Further, in addition to the thermal spraying method, the build-up layer can be formed by other methods such as PTA (Plasma Transfered Arc Welding). In addition to the lower drum and the disc rotor described above, the present invention is applied to the manufacture of any component that can improve the surface characteristics by configuring the surface material with a material different from the base material, such as an engine piston. It is possible to

[0027]

As described above, according to the method for producing a composite of the present invention, the molding during die forging after forming the build-up layer on the surface of the base material is performed by forming the build-up layer and the base material. In order to increase the area of the bonding interface, the material flow is performed in the overlay layer together with the base material with the bonding interface interposed therebetween in a direction substantially parallel to the bonding interface. As a result, for example, an oxide film or the like that is present at the bonding interface is divided, and at this dividing position, the bases and the overlaying layers directly adhere to each other to cause atomic diffusion, resulting in a bond. Become stronger. As a result, peeling of the overlay layer is unlikely to occur in the subsequent finishing process, etc., and it becomes possible to manufacture a composite molded body in which the characteristics due to the material of the overlay layer are reliably retained on the substrate surface at a lower cost. .

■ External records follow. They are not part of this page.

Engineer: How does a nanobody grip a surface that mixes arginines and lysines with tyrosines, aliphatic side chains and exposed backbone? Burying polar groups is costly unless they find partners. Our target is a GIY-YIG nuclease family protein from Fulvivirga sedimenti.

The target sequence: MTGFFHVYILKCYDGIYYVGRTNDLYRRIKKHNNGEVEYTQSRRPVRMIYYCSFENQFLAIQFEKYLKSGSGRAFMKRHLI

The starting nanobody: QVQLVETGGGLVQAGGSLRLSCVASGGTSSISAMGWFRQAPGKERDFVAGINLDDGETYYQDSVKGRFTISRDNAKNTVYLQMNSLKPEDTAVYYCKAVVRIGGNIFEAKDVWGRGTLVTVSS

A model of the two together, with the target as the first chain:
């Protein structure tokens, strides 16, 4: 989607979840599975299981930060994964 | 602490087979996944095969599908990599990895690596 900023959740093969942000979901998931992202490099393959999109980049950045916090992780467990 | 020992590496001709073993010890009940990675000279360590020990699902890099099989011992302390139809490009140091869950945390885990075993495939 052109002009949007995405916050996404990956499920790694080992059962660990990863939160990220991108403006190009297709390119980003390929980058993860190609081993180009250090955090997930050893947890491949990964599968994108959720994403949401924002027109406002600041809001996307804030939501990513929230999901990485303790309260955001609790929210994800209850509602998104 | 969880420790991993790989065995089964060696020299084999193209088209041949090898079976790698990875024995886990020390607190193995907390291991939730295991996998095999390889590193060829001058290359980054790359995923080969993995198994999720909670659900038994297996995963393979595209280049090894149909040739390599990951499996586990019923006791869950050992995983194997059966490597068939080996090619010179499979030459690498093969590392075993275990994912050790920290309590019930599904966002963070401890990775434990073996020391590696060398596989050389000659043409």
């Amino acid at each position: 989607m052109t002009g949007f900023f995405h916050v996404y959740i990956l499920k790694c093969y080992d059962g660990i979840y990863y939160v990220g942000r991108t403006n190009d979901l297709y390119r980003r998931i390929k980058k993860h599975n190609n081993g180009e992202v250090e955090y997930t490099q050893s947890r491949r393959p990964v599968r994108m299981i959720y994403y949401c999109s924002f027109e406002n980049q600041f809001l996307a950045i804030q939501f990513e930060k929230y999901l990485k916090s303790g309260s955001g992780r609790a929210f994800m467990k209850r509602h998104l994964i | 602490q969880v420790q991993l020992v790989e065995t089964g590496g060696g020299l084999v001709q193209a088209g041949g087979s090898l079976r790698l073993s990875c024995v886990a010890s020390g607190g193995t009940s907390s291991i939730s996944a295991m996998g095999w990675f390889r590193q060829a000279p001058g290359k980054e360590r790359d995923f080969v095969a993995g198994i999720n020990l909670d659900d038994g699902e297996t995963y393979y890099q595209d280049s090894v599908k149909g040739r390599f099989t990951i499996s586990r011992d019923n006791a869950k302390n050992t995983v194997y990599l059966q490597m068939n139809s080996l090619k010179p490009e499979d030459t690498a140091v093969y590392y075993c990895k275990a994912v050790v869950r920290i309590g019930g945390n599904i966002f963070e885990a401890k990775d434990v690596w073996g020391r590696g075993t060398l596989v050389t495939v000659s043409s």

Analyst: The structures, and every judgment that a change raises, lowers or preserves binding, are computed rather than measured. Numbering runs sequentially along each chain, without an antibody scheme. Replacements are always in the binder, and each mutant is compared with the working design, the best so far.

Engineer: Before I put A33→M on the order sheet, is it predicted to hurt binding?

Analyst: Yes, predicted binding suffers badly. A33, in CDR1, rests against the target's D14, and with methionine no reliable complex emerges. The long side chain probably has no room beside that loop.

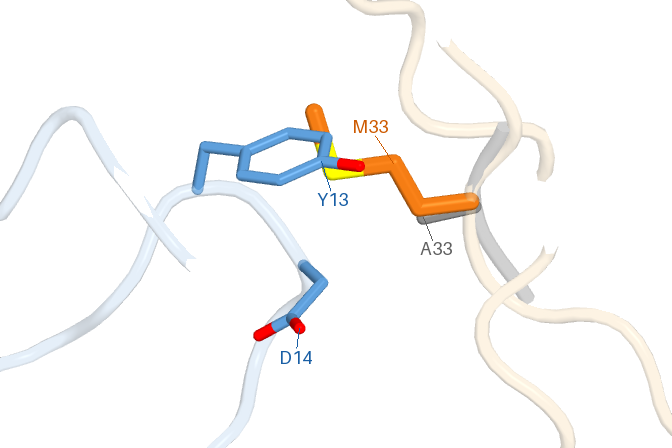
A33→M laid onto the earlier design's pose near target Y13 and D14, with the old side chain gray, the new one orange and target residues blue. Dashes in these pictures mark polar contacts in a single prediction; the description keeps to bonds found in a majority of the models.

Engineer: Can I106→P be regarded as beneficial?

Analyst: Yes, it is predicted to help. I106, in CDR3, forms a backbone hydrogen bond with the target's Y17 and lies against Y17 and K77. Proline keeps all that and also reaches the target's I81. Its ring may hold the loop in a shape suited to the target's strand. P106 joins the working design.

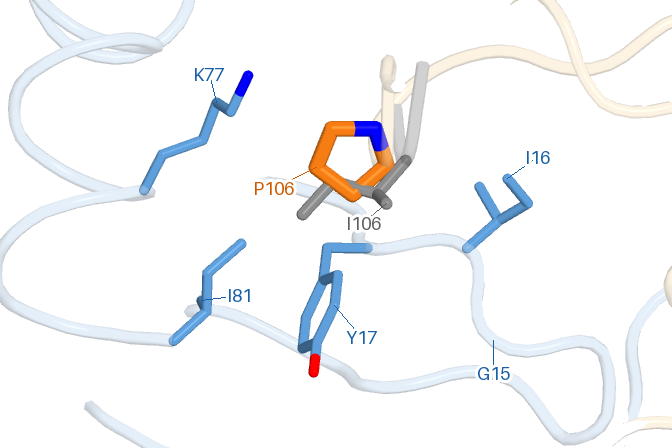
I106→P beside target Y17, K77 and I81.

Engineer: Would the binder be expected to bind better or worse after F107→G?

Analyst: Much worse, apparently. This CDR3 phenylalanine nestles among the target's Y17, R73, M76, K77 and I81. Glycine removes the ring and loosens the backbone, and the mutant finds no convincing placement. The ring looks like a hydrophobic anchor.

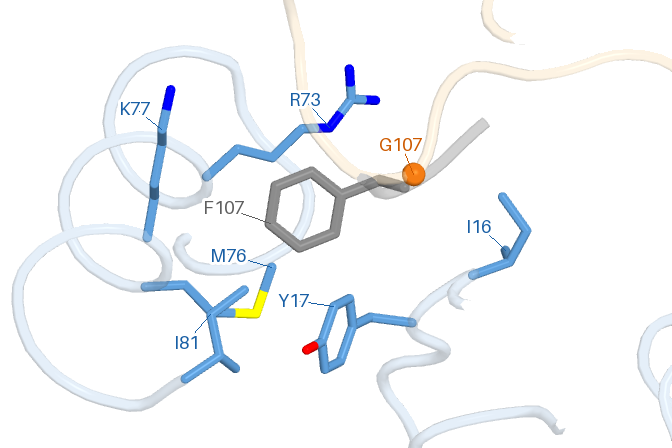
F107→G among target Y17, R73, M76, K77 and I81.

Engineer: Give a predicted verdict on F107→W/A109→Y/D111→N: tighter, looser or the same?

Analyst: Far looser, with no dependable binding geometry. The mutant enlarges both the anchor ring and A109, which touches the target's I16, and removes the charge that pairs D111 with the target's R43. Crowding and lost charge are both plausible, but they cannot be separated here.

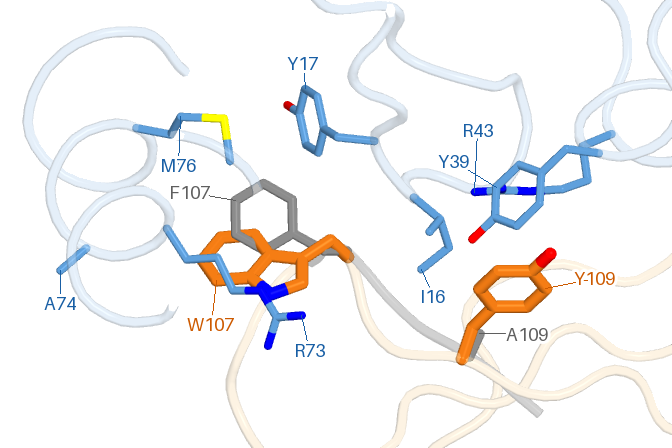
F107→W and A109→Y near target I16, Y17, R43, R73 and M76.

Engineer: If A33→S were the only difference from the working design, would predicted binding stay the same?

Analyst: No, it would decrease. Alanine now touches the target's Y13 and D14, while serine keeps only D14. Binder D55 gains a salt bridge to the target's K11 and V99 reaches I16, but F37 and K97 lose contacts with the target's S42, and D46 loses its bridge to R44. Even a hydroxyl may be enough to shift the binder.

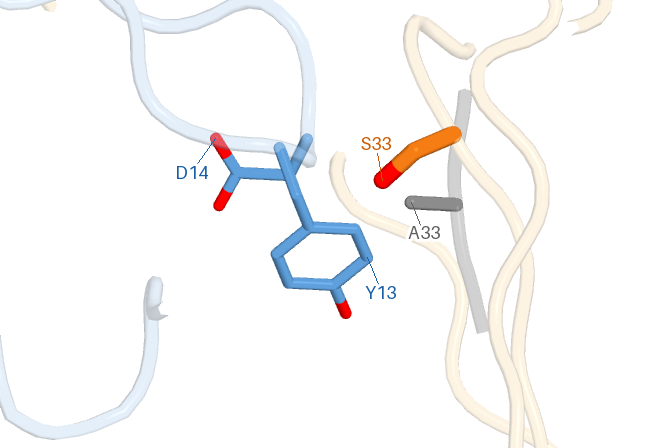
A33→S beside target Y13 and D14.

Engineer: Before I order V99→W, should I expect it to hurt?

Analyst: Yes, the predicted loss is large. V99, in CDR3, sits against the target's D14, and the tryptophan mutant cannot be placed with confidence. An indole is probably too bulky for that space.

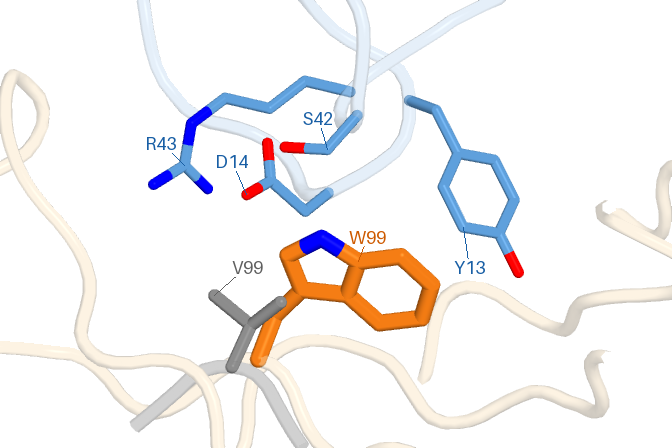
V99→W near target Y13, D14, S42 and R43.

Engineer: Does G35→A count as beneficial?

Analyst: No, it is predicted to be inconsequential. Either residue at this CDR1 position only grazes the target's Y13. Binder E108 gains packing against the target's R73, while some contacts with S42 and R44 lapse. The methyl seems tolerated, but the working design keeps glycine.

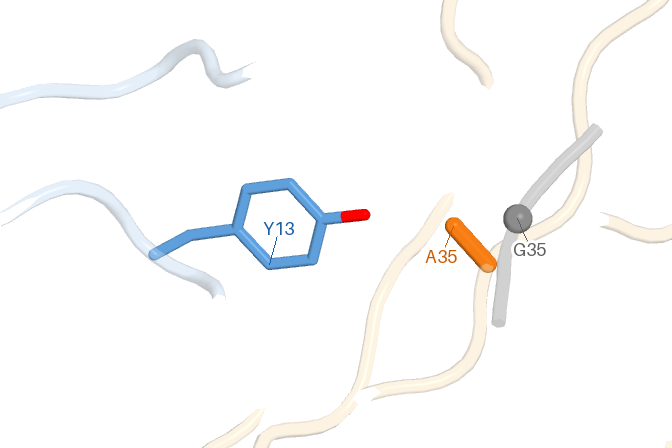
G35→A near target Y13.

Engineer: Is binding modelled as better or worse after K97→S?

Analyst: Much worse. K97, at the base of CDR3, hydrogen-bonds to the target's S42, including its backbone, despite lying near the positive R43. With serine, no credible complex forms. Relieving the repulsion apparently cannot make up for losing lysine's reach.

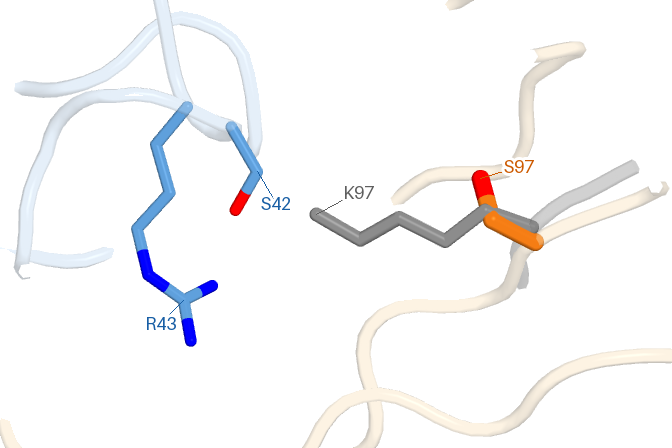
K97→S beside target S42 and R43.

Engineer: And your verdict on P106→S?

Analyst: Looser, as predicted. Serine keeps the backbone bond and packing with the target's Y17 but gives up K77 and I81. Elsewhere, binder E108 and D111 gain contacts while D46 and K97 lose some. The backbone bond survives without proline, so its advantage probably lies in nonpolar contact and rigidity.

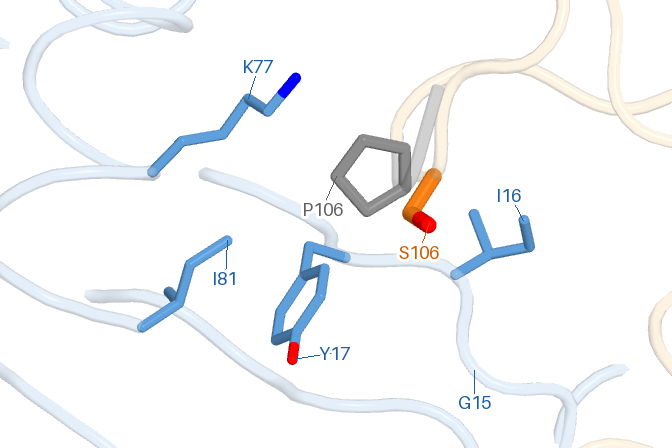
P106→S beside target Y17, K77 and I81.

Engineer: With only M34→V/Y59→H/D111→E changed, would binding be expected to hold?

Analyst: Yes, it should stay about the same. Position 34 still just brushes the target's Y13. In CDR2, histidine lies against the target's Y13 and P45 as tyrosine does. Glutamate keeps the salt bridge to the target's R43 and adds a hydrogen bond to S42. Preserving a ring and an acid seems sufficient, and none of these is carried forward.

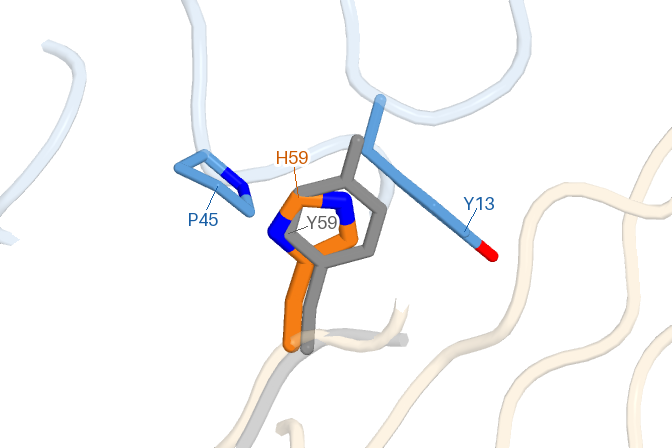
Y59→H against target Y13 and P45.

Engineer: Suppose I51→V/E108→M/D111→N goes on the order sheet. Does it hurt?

[Brief description of the drawings]

FIG. 1 is an explanatory diagram showing a manufacturing process of a VTR lower drum according to an embodiment of the present invention.

FIG. 2 is a partially cutaway front view showing the shape of the lower drum.

3A and 3B show a method for manufacturing a brake disc rotor according to another embodiment of the present invention. FIG. 3A is a perspective view showing a blank shape before die forging, and FIG. 3B is a diagram after die forging. It is sectional drawing which shows a molded shape.

[Fig. 4] Fig. 4 shows an example of a conventional method for manufacturing a VTR lower drum made of a special material. Fig. 4 (a) is an explanatory view of the manufacturing method by shaving, and Fig. 4 (b) is an explanation of the manufacturing method by forging. It is a figure.

FIG. 5 is an explanatory view showing a method for manufacturing an engine piston in a conventional example.

[Explanation of symbols] 11 Base material 12 Overlay layer 13 Blank 14 Lower mold 15 Upper mold

Claims (2)

[Claims] 1. A method for producing a composite body, which comprises forming a built-up layer made of a material different from that of the base material on the surface of the base material, and then forming the base material into a predetermined shape by die forging. In order to increase the area of the bonded interface between the weld layer and the base material, it is set so that deformation with material flow in a direction substantially parallel to the bonded interface before molding occurs in the base material and the weld overlay near the bonded interface. A method for manufacturing a composite body, which comprises providing a forged die and performing die forging. 2. The method for producing a composite according to claim 1, wherein the base material is made of an aluminum alloy.